→ WHAT TO WORK ON
Report each line of the entries that includes "sequence" by copying it.

(Data items)
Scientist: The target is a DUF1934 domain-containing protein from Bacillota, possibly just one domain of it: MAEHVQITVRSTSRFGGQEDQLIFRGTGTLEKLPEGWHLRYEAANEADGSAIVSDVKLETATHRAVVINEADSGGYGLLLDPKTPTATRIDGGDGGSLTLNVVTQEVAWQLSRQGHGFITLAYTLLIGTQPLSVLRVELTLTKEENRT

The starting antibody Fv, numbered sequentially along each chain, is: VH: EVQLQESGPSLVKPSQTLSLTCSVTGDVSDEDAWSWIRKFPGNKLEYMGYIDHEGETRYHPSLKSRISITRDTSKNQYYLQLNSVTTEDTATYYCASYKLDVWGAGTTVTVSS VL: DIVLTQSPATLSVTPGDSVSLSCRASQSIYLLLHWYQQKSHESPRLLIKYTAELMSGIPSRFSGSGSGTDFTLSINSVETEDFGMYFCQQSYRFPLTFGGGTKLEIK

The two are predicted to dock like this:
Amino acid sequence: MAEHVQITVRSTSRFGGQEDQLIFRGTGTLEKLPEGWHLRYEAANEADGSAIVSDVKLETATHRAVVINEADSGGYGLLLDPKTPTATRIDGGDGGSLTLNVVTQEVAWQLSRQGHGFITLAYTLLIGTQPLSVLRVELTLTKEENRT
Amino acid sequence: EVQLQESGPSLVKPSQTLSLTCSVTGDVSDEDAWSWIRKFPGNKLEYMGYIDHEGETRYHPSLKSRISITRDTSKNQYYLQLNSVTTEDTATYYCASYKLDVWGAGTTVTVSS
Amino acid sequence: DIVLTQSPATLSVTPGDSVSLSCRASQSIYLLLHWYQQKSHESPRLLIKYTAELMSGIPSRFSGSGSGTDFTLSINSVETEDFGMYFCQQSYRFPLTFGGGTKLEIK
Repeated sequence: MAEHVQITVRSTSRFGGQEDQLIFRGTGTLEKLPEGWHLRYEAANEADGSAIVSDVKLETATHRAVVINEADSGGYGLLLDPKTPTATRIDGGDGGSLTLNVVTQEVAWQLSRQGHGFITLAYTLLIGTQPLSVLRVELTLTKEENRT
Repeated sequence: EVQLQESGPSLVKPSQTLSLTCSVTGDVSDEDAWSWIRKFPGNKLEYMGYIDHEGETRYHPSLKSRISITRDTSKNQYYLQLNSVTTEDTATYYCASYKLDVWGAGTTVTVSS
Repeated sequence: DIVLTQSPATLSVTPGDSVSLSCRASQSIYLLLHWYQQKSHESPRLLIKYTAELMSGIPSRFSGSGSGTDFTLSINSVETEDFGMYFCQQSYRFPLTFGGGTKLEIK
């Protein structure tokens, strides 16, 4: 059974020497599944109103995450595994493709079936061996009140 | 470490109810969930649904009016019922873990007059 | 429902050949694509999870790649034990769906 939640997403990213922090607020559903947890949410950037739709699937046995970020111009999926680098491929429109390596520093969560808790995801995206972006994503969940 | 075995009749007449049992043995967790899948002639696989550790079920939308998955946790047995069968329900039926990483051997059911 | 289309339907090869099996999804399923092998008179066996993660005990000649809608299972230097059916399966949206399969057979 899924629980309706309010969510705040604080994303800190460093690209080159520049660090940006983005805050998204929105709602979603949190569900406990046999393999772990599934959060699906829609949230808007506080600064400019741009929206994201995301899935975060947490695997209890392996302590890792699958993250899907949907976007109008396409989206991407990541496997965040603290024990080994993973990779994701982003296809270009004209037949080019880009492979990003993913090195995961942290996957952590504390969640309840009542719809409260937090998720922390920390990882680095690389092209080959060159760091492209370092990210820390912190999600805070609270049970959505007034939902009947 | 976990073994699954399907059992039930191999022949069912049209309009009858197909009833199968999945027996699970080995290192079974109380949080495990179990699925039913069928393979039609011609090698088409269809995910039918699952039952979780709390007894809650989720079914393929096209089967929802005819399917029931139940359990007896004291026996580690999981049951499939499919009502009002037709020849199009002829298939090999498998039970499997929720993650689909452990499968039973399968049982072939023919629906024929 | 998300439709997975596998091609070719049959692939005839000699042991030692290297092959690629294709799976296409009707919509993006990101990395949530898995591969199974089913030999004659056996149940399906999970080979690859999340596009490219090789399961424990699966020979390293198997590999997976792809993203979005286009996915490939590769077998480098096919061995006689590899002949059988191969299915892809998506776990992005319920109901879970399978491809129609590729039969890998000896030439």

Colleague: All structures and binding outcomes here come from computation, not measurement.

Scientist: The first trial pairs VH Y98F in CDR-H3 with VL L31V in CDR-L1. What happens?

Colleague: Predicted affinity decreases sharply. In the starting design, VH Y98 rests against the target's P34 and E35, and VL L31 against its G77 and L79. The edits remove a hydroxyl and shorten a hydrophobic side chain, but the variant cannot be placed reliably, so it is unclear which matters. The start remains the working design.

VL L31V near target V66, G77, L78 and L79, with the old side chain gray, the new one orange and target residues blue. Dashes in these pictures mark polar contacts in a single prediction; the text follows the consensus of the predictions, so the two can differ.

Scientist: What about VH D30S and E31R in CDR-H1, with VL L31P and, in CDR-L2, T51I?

→ EXERCISE RESULT
Amino acid sequence: MAEHVQITVRSTSRFGGQEDQLIFRGTGTLEKLPEGWHLRYEAANEADGSAIVSDVKLETATHRAVVINEADSGGYGLLLDPKTPTATRIDGGDGGSLTLNVVTQEVAWQLSRQGHGFITLAYTLLIGTQPLSVLRVELTLTKEENRT
Amino acid sequence: EVQLQESGPSLVKPSQTLSLTCSVTGDVSDEDAWSWIRKFPGNKLEYMGYIDHEGETRYHPSLKSRISITRDTSKNQYYLQLNSVTTEDTATYYCASYKLDVWGAGTTVTVSS
Amino acid sequence: DIVLTQSPATLSVTPGDSVSLSCRASQSIYLLLHWYQQKSHESPRLLIKYTAELMSGIPSRFSGSGSGTDFTLSINSVETEDFGMYFCQQSYRFPLTFGGGTKLEIK
Repeated sequence: MAEHVQITVRSTSRFGGQEDQLIFRGTGTLEKLPEGWHLRYEAANEADGSAIVSDVKLETATHRAVVINEADSGGYGLLLDPKTPTATRIDGGDGGSLTLNVVTQEVAWQLSRQGHGFITLAYTLLIGTQPLSVLRVELTLTKEENRT
Repeated sequence: EVQLQESGPSLVKPSQTLSLTCSVTGDVSDEDAWSWIRKFPGNKLEYMGYIDHEGETRYHPSLKSRISITRDTSKNQYYLQLNSVTTEDTATYYCASYKLDVWGAGTTVTVSS
Repeated sequence: DIVLTQSPATLSVTPGDSVSLSCRASQSIYLLLHWYQQKSHESPRLLIKYTAELMSGIPSRFSGSGSGTDFTLSINSVETEDFGMYFCQQSYRFPLTFGGGTKLEIK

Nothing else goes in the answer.